三季連続で決勝はライバル対決!勝負は延長戦へ・・・

ライバル対決は北大津に軍配!

 昨夏、秋に続いて三季連続決勝で顔を合わせたライバル対決。近江はエース・小川 良憲(3年)をこの大会初めて先発で起用。一方の北大津の宮崎裕也監督は、今大会一度も登板のなかった2年生右腕・西村允志を抜擢した。

 ゲームは1回表、4番・杉原 竜希(3年)がタイムリーを放ち、北大津が1点を先制する。近江の多賀章仁監督は、「選抜の県立岐阜商戦でも初回に点を取られたからと言って小川を送り出したにも関わらず。経験はああいう所で生きなければいけないのですが」とエースが喫した立ち上がりの失点に厳しいコメント。これがゲームの流れに大きく関わった。

 北大津の西村に対し、近江打線は1回から毎回走者を出す。さらに5イニング連続で得点圏にまで走者を進めた。しかし、西村から1点を取ることができない。6回、二死二塁から9番・奥田 莉久(3年)がレフト前へポテンヒットを放ち、ようやく同点に追いついた。

 だが近江サイドのチャンスは作れているのにというもどかしい流れは変わらず、ゲームは1対1のまま延長戦に突入する。 そして勝負が決まることになる11回の前、グラウンド整備中に両チームとも息を整えた。この間、先に攻める北大津の宮崎監督は、「良い試合ができたで終わるな」と檄を飛ばす。逆に先に守る近江の小川は球数が120を超え、徐々に微妙な制球に乱れが出始めていた。

 11回表、北大津は先頭の3番・松田裕司(3年)がライト前へ落とす二塁打を放った。多賀監督はタイムを取ってこの日スタメンを外れていた主将の仲矢 惇平(3年)を伝令に送る。指示は「一、二塁にして次の打者と勝負をしよう」。小川とキャッチャーの小田悠介(3年)のバッテリーはここまで3安打の杉原を敬遠した。

 無死一、二塁となって5番・山口孔明(3年)。当然、攻撃側の策は送りバントが予想される。現に山口孔に話を聞くと、1球目は確かにバントのサインが出ていた。だが、その1球目がボールとなる。しかもファーストの山本大地(3年)が猛チャージをかけてきた。このチャージは多賀監督の指示でもある。しかしこれを見た宮崎監督はサインをバスターエンドランに変える。2球目、同じく猛チャージをかけてきた山本の横を、バスターに切り替えた山口孔の打球が抜けていき、勝負を決める1点が北大津に入った。

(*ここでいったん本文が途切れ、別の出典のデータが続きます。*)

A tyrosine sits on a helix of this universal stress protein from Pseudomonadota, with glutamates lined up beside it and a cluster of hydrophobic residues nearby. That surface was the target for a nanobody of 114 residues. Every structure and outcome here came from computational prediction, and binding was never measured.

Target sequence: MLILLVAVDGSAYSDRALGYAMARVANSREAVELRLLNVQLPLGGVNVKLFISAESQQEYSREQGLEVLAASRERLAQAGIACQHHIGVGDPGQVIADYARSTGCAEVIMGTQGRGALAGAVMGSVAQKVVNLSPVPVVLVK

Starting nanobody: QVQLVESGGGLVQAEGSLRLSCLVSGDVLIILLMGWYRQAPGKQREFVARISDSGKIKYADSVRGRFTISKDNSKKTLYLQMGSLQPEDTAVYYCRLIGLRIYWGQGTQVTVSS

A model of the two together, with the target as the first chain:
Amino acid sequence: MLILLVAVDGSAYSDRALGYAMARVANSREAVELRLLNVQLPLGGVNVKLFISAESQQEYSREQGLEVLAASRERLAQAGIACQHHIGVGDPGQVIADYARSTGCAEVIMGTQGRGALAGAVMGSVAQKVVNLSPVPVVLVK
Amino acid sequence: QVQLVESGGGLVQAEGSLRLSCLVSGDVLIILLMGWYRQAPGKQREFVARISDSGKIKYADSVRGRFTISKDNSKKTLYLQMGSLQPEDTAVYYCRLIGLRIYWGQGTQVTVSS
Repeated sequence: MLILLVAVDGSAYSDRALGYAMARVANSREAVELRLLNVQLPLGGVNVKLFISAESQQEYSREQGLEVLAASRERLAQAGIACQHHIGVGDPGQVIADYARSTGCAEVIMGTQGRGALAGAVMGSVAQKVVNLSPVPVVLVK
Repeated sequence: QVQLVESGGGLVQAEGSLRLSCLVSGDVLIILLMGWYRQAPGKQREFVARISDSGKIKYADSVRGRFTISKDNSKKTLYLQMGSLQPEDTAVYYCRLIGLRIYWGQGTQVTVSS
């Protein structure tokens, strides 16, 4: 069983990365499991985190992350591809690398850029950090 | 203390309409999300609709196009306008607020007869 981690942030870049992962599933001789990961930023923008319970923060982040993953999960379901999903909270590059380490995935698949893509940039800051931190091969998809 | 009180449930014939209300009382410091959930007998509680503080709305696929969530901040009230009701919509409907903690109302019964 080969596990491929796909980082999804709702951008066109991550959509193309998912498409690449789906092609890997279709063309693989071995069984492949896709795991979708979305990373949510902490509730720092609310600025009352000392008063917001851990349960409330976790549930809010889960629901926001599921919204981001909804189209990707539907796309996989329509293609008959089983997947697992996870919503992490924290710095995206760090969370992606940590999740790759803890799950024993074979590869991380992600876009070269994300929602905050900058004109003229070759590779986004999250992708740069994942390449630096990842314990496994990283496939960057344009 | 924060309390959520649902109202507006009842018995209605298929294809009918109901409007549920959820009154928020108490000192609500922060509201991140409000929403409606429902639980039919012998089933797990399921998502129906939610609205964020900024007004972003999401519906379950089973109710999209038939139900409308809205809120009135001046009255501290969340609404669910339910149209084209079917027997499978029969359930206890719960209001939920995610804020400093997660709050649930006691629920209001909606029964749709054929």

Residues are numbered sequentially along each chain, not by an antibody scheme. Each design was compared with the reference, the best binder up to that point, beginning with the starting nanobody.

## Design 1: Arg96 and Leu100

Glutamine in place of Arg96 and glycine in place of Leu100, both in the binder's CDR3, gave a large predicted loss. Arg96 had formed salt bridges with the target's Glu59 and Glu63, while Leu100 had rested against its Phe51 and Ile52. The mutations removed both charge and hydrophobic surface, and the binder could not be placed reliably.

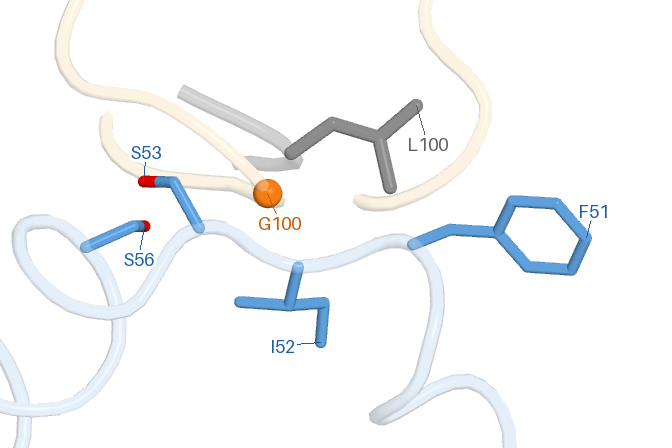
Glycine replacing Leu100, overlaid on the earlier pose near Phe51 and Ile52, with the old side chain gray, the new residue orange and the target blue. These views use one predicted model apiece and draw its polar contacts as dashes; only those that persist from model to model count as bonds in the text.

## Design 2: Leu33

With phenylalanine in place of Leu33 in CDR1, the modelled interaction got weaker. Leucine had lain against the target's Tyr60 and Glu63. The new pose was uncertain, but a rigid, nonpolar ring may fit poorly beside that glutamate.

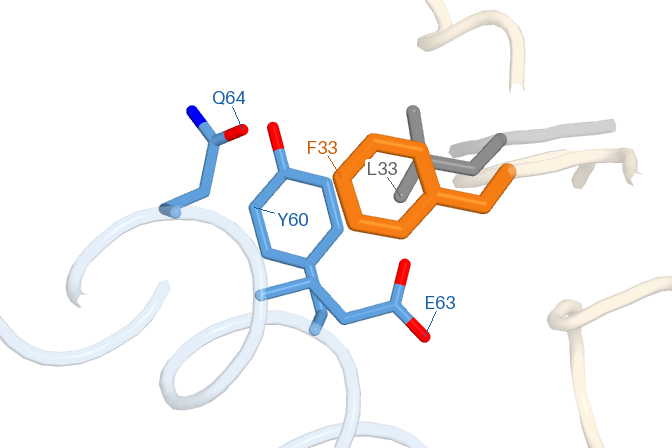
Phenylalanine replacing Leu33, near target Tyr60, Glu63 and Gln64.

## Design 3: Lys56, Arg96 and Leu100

 これで勢いづいた北大津打線は、昨夏と秋の決勝で打てなかった小川を見事に攻略して一挙7点を奪った。 「小川に勝ったのは自信になる。でも夏に勝たないと意味がない」と喜びながらも気を引き締めたのは打った山口孔。逆に打たれた小川は、「バントで来ると思って甘い球がいってしまった。まさかヒッティングで来るとは思わなかった」と話し、さらに相手の勢いを止めきれなかったことを悔やんだ。

 さて、「これが現状。チーム状況は良くないです」と話した近江・多賀監督は閉会式が終わった後に1時間近くに渡ってロッカールームの中でミーティングをしていた。指揮官から厳しい言葉を浴びせられた選手たちは、ライバルに敗れたことをきっかけにどう変化していくだろうか。

 昨夏、秋と近江が勝ち、この春は北大津が勝利した。夏の滋賀大会でも決勝まで両チームは対戦しない。 その前に出場が決まっている近畿大会決勝で対決する可能性があるが、ライバル対決がまた夏に実現するのか、それとも他のチームがひと泡吹かせるのか。夏を楽しみにしたい。